If you need a quick loan, decentralized finance is your best best. Your traditional banks will take a while to give you the loan. Even worse, you may not be given the loan eventually because you do not meet the stipulated conditions. DeFi is a much better option, as a result.

On the blockchain, each transaction is updated on a real-time basis, with interest rate updates several times per minute.


One of the inherent qualities of blockchain technology is transparency. As the second-largest blockchain, Ethereum adheres to this trend by offering industry-standard levels of transparency on its network.

With over 90% of DeFi traffic passing through the Ethereum blockchain, investors are guaranteed of the utmost transparency in the conduction of financial obligations and interests. All transactions are verified on a consensus basis, and can be viewed by any node or user within the network, at any time. As a result, there’s little chance of fraud.

Asset custody

By using smart contracts and non-custodial wallets, users can hold on to their assets while the transaction is in process.

This is extremely convenient, as the smart contracts act as an impartial, automated escrow service to keep users in touch with their funds before the terms of a contract are fulfilled.


An important aspect of any financial service provider is the ability to provide maximum security for funds. And as far as decentralized finance in concerned, its underlying protocols are secured with the highest levels of encryption available in technology today.

With blockchain architecture, DeFi is not only transparent, but safe, tamper-proof and auditable. In many ways, DeFi is self regulatory, even without potential interference from national financial agencies seeking to protect consumer rights.
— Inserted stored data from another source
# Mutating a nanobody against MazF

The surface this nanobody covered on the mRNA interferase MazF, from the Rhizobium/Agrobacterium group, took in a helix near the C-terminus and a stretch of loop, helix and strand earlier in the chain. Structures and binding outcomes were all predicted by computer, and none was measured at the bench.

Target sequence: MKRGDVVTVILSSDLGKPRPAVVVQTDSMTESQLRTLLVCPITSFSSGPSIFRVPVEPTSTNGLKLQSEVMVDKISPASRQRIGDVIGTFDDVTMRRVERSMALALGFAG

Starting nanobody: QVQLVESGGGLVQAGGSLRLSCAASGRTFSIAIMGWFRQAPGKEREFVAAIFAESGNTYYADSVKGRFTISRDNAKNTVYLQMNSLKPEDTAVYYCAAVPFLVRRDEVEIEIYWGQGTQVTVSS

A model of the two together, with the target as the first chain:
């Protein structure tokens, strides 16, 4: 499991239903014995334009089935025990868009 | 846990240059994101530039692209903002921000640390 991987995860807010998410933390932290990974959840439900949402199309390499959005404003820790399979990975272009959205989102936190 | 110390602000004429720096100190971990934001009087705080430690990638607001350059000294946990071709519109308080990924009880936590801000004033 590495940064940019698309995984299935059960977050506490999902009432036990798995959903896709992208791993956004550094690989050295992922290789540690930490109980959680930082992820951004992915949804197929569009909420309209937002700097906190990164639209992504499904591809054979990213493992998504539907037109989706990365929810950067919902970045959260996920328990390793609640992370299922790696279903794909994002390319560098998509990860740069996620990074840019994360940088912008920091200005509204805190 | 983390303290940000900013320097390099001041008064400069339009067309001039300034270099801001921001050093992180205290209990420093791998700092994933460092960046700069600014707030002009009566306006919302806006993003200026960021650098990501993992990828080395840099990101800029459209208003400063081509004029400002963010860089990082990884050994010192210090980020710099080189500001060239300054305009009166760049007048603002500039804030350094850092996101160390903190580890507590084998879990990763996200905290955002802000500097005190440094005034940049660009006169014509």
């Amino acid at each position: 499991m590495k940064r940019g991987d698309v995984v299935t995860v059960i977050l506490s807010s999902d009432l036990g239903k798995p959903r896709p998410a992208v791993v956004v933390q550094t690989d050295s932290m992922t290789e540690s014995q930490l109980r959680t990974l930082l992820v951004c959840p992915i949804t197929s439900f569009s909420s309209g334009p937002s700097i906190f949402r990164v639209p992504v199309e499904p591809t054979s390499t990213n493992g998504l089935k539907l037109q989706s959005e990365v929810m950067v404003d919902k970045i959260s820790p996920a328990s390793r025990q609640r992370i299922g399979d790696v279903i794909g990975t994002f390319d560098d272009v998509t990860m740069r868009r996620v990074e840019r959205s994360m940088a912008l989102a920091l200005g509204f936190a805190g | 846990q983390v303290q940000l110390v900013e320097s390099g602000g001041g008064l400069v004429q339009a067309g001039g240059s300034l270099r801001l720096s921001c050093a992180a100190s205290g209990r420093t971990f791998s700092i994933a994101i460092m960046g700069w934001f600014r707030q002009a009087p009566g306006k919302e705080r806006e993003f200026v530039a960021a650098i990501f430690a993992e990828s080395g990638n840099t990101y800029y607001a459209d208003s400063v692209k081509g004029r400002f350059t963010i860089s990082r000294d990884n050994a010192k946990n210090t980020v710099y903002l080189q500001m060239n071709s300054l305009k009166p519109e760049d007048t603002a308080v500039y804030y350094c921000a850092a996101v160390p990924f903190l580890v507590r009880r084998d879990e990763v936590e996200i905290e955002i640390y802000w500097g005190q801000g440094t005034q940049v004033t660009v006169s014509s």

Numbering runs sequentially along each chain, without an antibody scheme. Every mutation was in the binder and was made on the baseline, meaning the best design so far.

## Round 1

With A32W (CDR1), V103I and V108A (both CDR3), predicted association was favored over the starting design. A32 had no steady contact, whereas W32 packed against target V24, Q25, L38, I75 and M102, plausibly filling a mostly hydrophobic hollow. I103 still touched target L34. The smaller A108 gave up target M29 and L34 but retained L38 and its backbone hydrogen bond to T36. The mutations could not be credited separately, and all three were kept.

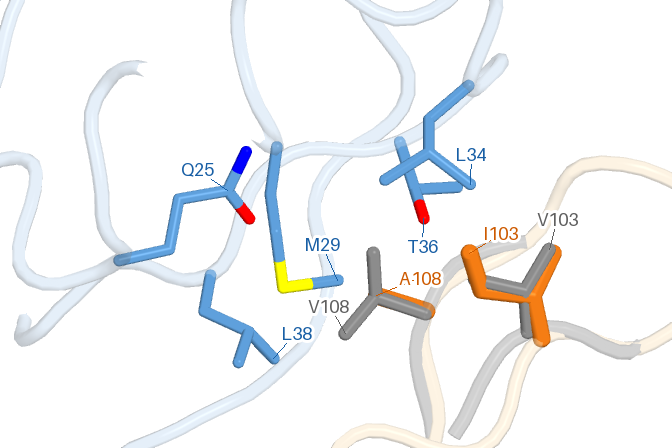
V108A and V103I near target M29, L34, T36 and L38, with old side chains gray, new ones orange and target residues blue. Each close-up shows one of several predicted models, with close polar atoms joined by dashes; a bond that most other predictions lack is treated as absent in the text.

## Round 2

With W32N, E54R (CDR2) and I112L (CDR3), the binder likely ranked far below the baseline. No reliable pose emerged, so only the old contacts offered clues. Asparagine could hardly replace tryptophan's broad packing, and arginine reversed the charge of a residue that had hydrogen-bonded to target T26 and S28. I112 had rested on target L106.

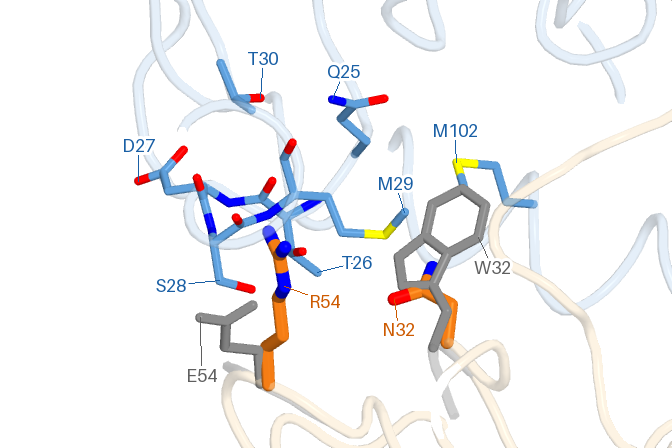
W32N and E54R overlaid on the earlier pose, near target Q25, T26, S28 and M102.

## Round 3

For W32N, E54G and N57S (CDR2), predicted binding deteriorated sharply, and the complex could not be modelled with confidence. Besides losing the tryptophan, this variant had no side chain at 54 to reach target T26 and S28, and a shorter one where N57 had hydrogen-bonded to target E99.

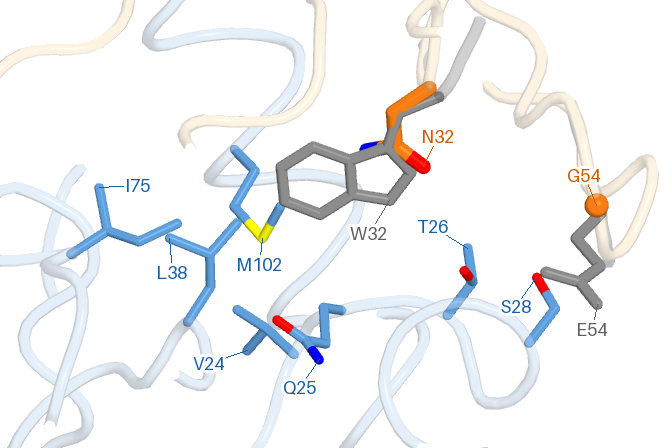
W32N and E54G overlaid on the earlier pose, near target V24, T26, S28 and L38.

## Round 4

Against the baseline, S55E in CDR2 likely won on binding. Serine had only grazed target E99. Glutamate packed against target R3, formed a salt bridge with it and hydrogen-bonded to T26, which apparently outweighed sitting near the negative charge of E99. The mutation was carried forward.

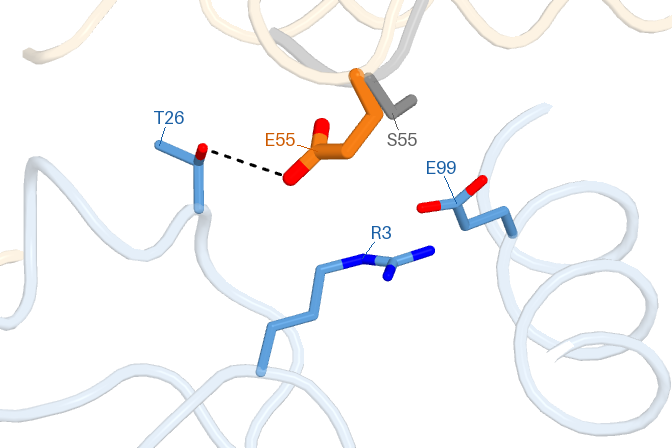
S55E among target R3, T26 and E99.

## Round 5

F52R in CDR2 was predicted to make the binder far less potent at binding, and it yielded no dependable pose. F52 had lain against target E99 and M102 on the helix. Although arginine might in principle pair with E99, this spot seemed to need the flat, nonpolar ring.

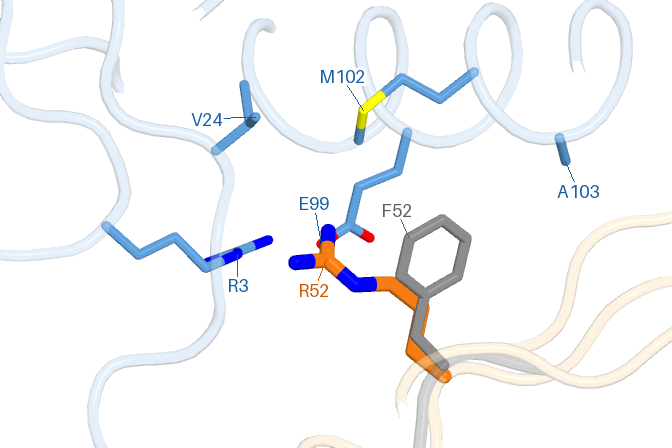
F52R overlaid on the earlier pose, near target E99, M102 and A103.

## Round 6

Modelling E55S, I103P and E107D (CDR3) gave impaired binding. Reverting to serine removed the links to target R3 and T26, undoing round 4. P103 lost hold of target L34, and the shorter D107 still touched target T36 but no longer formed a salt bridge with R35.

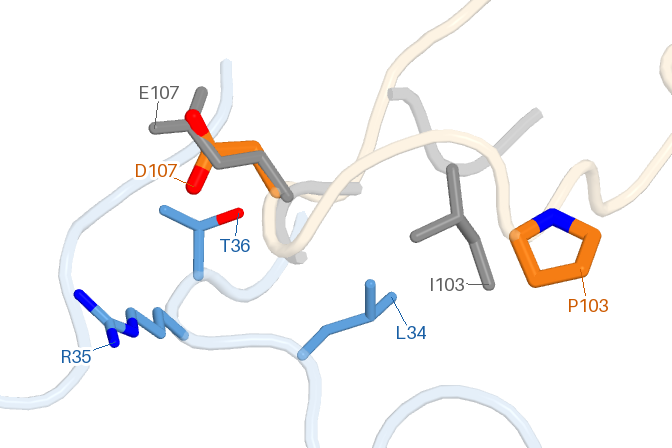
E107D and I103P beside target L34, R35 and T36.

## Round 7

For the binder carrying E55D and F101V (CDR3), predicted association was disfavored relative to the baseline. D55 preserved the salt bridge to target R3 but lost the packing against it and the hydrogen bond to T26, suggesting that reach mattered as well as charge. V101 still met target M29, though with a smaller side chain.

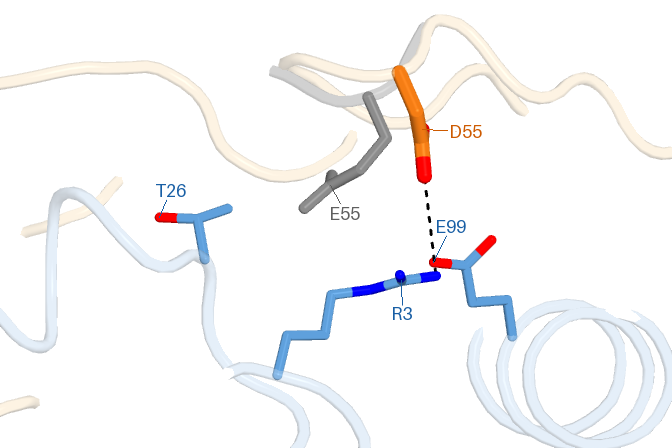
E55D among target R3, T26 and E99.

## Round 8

Programmable smart contracts

Smart contracts, the primary enforcer and enabler of decentralised finance is extremely flexible and programmable. It can be used to create contracts for countless numbers of scenarios and variables, making it convenient for a wide range of investment and financial purposes.

Open-source protocols

The operating protocols behind many DeFi projects, including Ethereum, are open source. This means that any sufficiently skilled blockchain developer can build on it, audit and view it.

The various DeFi apps are also interconnected within the network. As a result, it is possible to create new services and financial products without any license from Ethereum or similar DeFi projects.

Savings management

With DeFi, it’s possible to manage your savings like never before. After locking up your crypto assets into lending apps like Compound, you can earn interest on your assets.

DeFi savings management apps can synchronize with these platforms to increase investors’ interest-earning potential. This is generally referred to as yield farming and is greatly beneficial. 

Rather than leaving your crypto assets in one place, you can earn a passive income on it. Also, as an investor, you should consider the merits of managing your crypto assets from a single platform like CoinStats.


DeFi is new, but that hasn’t stopped many investors from buying into its undoubted potential to reap vast rewards. Although many government agencies are concerned about the long-term viability of a virtually unregulated platform, its popularity still continues to grow.